Diverses Investitionen ziehen 2003 wieder an

Überraschende Befragungsergebnisse des Ifo-Instituts: Unternehmen planen 2003 steigende Investitionen

Die Investitionen der westdeutschen Industrie werden 2003 wieder zunehmen und zwar voraussichtlich um 5 % nominal und 4 % real (nach Abzug der Preissteigerungen). Im Jahr 2002 waren sie noch geschrumpft. Dies geht aus der aktuellen Investitionserhebung des Ifo Instituts hervor. Danach planen 55% der Unternehmen ihre Investitionsausgaben 2003 zu erhöhen, während 32% weniger als im letzten Jahr investieren wollen. Rund 13% wollen gleich viel wie in 2002 ausgeben. Ein weiteres Indiz für die sich anbahnende Belebung der Investitionstätigkeit ist die Entwicklung der Auftragseingänge bei den Industrieausrüstern des Maschinenbaus: Seit dem zweiten Halbjahr 2002 geht es hier leicht aufwärts. Damit deutet sich eine konjunkturelle Wende für den Verlauf dieses Jahres an.
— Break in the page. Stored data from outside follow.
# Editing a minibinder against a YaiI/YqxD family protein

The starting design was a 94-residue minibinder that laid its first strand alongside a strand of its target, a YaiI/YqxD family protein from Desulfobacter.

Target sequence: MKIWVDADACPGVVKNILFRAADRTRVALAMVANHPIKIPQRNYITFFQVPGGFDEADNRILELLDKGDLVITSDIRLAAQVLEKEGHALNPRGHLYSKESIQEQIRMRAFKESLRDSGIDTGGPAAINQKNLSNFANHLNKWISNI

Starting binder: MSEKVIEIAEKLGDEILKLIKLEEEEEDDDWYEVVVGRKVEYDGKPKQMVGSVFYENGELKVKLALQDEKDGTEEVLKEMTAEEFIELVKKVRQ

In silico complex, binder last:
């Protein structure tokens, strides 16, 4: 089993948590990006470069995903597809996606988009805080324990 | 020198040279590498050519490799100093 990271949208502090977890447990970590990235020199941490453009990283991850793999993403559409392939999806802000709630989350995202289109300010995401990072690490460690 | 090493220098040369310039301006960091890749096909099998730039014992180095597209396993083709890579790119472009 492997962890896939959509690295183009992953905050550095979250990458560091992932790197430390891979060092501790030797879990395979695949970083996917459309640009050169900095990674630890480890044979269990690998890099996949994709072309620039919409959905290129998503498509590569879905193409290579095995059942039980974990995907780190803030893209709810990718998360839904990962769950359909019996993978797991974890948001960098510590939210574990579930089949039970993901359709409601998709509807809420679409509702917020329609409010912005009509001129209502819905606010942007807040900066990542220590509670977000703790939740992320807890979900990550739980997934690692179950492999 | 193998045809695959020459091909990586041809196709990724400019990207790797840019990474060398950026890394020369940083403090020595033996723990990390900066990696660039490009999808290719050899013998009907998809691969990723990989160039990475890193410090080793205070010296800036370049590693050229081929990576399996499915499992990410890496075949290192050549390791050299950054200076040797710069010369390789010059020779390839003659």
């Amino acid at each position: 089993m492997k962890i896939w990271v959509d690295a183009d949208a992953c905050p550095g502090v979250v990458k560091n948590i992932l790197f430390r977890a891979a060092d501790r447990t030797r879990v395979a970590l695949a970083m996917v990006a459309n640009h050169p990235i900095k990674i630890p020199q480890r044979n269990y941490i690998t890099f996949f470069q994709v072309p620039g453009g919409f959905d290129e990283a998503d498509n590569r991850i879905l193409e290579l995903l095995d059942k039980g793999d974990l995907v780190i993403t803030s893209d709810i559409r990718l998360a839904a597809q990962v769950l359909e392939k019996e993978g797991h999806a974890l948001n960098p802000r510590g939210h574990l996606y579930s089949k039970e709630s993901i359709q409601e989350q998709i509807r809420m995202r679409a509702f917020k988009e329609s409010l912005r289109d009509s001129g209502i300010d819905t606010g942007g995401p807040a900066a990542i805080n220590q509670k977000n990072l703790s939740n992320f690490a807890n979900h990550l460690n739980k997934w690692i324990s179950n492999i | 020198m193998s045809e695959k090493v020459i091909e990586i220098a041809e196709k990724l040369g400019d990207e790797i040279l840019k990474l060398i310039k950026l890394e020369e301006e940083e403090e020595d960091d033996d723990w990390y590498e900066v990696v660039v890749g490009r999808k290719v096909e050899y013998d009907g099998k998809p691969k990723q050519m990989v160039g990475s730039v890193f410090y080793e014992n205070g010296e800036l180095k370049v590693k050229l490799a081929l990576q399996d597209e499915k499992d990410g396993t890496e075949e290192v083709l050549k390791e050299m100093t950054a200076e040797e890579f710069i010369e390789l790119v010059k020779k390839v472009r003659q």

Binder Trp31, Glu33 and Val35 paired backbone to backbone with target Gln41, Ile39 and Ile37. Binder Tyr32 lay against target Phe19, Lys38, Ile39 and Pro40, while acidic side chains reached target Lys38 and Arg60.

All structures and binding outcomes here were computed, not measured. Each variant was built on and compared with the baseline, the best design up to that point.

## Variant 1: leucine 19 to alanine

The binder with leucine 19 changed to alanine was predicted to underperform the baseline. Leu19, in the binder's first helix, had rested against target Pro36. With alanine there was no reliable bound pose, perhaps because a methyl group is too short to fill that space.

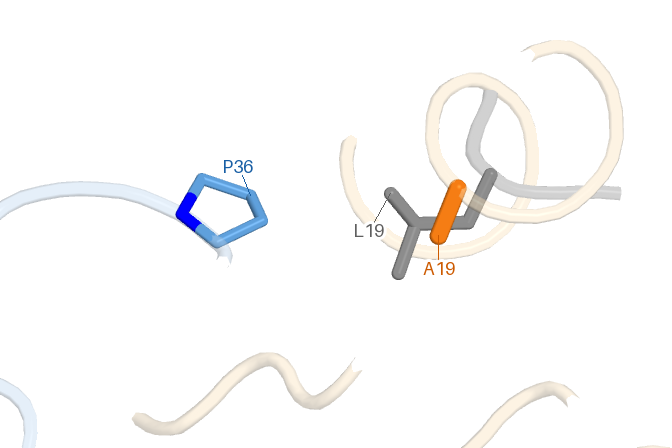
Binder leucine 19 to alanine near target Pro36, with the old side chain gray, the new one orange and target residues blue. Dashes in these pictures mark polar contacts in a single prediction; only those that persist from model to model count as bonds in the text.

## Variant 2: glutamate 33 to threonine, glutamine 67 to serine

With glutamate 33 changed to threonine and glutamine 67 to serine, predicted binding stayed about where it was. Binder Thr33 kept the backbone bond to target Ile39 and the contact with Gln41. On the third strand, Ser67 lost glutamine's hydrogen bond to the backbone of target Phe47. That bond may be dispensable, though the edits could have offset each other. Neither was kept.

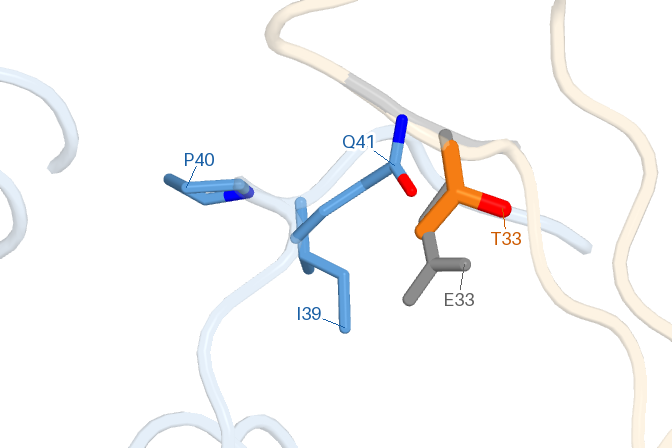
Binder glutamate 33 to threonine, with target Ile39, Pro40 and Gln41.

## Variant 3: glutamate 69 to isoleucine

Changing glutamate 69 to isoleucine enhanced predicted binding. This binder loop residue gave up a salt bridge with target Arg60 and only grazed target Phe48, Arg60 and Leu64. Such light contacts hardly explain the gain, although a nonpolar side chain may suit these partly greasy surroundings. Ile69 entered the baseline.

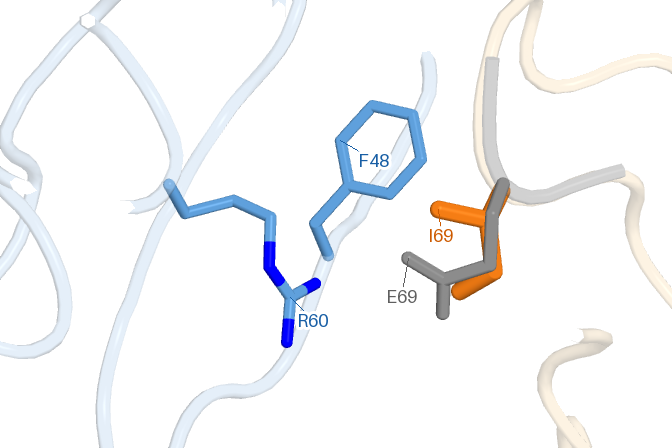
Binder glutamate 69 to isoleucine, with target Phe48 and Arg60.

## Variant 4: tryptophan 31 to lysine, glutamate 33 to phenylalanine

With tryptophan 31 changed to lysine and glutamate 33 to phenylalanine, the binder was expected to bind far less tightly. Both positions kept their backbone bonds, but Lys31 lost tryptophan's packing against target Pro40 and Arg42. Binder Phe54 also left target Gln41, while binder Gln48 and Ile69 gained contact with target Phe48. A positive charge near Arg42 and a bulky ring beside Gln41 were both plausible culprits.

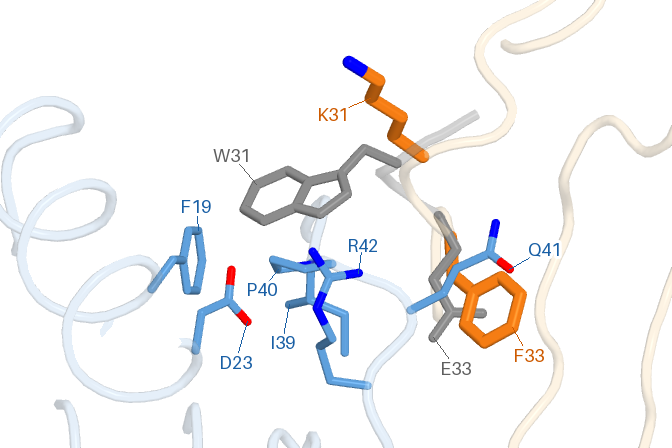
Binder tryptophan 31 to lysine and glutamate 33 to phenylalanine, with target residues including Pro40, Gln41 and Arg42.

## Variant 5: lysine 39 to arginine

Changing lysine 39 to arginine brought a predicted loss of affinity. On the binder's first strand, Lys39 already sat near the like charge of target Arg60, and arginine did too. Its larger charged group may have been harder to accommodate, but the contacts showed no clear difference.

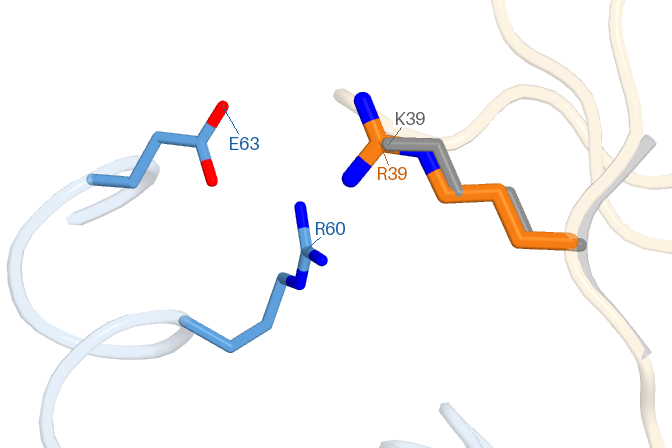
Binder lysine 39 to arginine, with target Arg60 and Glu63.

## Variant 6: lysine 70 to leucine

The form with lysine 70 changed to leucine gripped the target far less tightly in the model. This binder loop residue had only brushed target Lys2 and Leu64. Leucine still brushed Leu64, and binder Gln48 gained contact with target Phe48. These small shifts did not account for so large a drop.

Das Investitionsgüter produzierende Gewerbe trägt mit einer Investitionserhöhung von 7% am stärksten zum Anstieg in 2003 bei. In fast allen Branchen dieses Bereichs sind Zuwächse geplant. Der Straßenfahrzeugbau will seine Ausgaben für Sachanlagen um 5% aufstocken. Das gilt auch für den Maschinenbau, den Stahl- und Leichtmetallbau und die Herstellung von EBM-Waren. Noch stärkere Erhöhungen – zwischen 10 und 15% – sind in der Elektrotechnik und in der Feinmechanik/Optik geplant. Der Luft- und Raumfahrzeugbau hat einen Investitionszuwachs von rund 20% gemeldet. In der Stahlverformung und in der Herstellung von EDV-Geräten dürften sich die Investitionen nach den Erhebungen von Ifo auf dem Vorjahresniveau bewegen.

Anzeige

Im Grundstoff- und Produktionsgütergewerbe ist nach den vorliegenden Plänen der Unternehmen für 2003 ein durchschnittlicher Investitionsanstieg von 2% vorgesehen. Vorneweg marschieren hier mit Zuwächsen zwischen 10 und 20% die Branchen Holzbearbeitung, Zellstoff-, Papier- und Pappeerzeugung, Mineralölverarbeitung und Gummierzeugung. Kürzungen haben demgegenüber die eisenschaffende Industrie und der Bereich Steine und Erden vorgesehen.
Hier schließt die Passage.